Charlie-Hebdo n’était rien d’autre que ce qu’il faut bien appeler « un torchon » dont le fonds de commerce se limitait à tenter de « choquer le bourgeois » en crachant sur Dieu (tous les Dieux, celui des Chrétiens, celui des Juifs, celui des Musulmans), sur l’armée, sur la justice, sur la police, sur l’Etat, etc., bref, sur tout ce qui constitue plus ou moins une société.

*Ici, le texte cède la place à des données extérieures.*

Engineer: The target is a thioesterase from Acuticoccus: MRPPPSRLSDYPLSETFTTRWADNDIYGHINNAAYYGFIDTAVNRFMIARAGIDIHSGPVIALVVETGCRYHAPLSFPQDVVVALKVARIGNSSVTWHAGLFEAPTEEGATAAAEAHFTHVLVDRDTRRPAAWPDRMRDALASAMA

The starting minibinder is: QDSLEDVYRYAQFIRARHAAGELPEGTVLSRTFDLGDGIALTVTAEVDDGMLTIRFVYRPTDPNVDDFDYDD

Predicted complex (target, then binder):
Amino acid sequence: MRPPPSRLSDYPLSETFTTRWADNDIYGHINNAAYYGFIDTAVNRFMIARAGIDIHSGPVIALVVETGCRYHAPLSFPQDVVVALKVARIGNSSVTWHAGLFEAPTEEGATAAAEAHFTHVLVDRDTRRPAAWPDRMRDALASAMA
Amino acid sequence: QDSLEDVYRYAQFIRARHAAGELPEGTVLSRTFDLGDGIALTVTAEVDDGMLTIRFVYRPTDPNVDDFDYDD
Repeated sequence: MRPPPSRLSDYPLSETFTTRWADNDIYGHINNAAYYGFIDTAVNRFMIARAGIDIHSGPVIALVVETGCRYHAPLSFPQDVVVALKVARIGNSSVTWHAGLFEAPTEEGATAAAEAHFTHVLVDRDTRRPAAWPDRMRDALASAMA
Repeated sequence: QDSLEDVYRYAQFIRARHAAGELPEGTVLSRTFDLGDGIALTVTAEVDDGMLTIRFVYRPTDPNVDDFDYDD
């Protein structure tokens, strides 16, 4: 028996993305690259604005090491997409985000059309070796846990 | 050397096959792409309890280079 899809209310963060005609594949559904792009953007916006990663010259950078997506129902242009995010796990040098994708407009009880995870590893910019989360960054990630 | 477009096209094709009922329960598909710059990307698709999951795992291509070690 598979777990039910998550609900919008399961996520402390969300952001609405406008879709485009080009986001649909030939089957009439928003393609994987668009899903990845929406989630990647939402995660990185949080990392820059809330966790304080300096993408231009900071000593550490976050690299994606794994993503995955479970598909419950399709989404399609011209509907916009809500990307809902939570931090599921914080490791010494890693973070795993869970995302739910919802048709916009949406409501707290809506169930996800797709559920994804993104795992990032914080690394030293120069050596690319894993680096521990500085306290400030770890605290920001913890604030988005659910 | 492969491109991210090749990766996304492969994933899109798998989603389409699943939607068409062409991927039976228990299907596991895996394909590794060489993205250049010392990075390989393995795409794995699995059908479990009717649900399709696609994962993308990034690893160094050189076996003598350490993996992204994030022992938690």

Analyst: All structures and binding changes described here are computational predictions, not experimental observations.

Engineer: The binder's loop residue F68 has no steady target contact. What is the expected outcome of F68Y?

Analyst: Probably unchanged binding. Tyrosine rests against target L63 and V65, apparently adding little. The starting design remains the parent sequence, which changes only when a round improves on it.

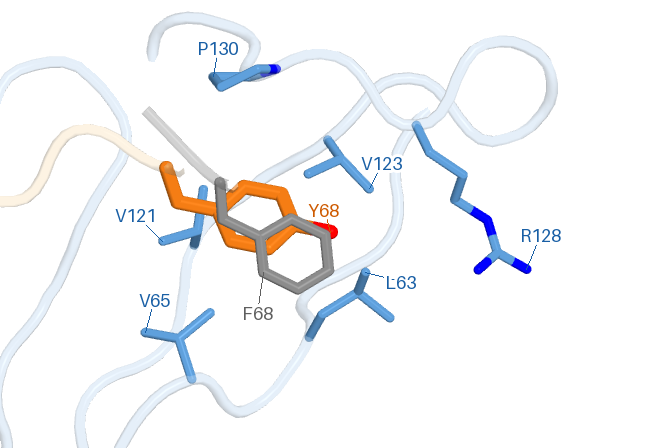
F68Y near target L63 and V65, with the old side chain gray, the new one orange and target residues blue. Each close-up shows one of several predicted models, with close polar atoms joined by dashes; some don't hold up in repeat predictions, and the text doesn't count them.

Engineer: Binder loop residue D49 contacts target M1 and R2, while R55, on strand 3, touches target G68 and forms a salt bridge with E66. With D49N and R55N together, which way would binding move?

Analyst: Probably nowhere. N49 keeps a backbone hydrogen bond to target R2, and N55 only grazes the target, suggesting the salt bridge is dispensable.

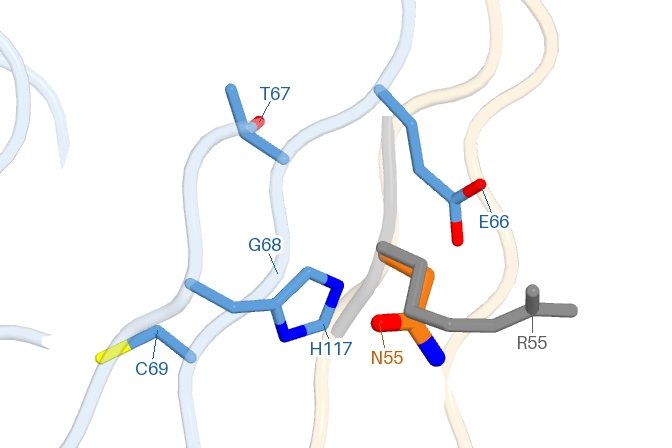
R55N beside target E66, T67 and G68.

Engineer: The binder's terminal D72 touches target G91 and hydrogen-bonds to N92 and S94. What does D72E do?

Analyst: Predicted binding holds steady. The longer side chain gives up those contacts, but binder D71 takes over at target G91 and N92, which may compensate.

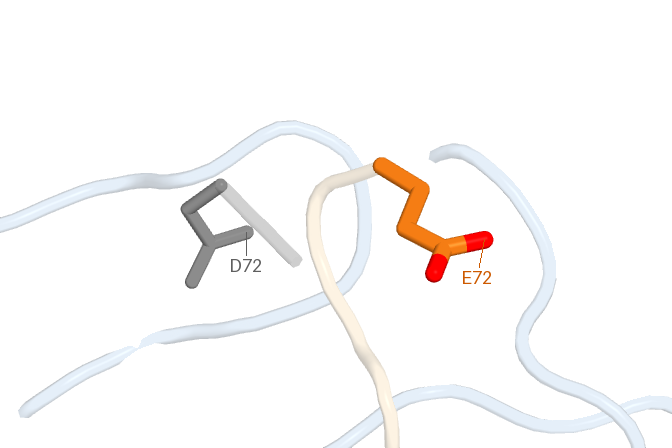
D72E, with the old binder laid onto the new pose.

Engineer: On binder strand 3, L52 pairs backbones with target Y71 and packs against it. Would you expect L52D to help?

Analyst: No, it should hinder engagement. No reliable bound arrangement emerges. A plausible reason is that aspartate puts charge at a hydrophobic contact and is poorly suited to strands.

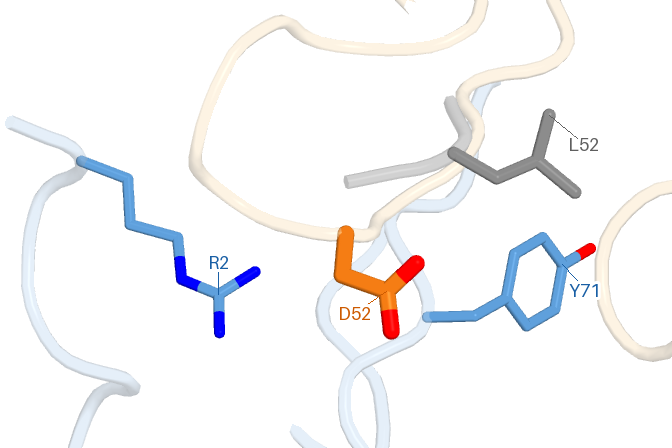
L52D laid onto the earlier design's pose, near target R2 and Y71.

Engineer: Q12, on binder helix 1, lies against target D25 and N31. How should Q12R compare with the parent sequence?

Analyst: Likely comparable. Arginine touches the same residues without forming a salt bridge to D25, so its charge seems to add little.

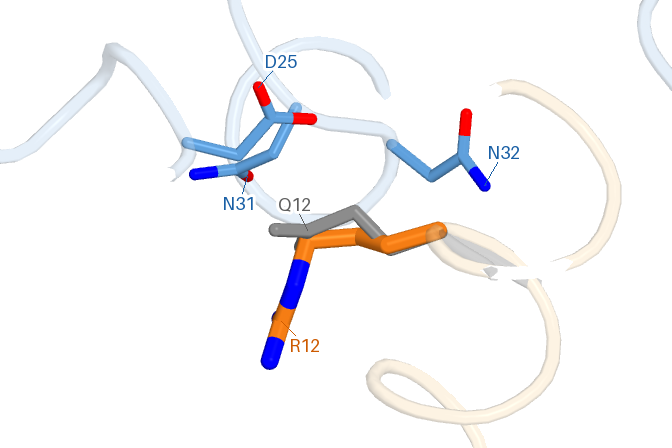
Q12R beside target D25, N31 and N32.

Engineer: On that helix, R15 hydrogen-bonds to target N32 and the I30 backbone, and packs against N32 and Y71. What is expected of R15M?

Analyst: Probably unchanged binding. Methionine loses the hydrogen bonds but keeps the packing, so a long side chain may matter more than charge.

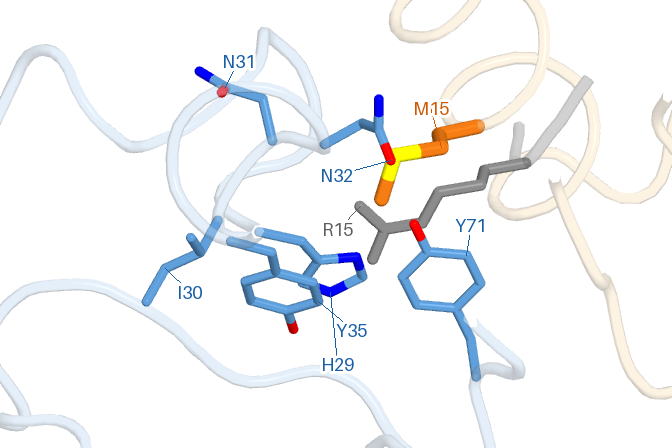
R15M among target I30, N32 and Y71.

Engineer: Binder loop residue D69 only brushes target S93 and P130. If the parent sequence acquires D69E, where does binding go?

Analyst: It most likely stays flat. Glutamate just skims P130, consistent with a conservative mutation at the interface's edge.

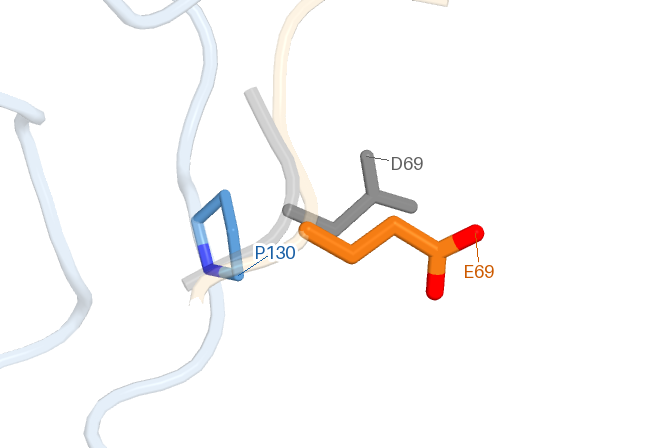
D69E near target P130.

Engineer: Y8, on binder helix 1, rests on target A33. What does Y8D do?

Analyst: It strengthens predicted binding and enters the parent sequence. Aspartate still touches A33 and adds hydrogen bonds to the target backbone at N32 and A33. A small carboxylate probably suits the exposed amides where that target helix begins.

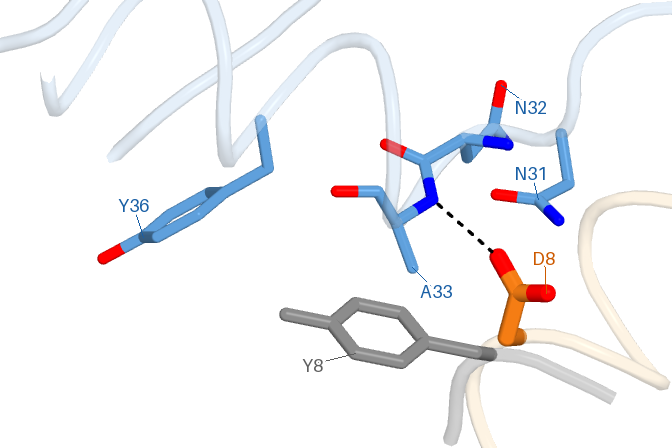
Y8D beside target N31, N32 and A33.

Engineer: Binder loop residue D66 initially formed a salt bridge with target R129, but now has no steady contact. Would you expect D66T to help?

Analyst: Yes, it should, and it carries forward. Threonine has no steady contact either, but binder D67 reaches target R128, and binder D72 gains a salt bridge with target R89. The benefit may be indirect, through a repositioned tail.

Certes, il est sain et même indispensable que certains contestent toutes nos institutions, y compris les plus respectables, et le rire est, évidemment, la meilleure des armes contre tous les dysfonctionnements d’un régime quel qu’il soit. Mais la scatologie, l’injure gratuite, les vomissements et le « pipi-caca » dont cet hebdomadaire faisait un usage abusif n’avaient strictement rien à voir avec la liberté d’expression et ce que devrait être une presse respectable. Ni même avec l’humour ou l’ironie dont les Français se targuent si souvent. Rabelais, Voltaire et Allais n’auraient sûrement pas lu Charlie-Hebdo.

Beaucoup de ceux qui, en janvier dernier, sous le coup de l’émotion et entrainés par les énormes ficelles d’une propagande sans pudeur, digne des pires régimes, se proclamèrent des « Charlie » ont compris à quel point ils avaient été ridicules en se laissant ainsi instrumentaliser. Les survivants de l’équipe de Charlie-Hebdo furent, d’ailleurs, les premiers à dénoncer l’escroquerie.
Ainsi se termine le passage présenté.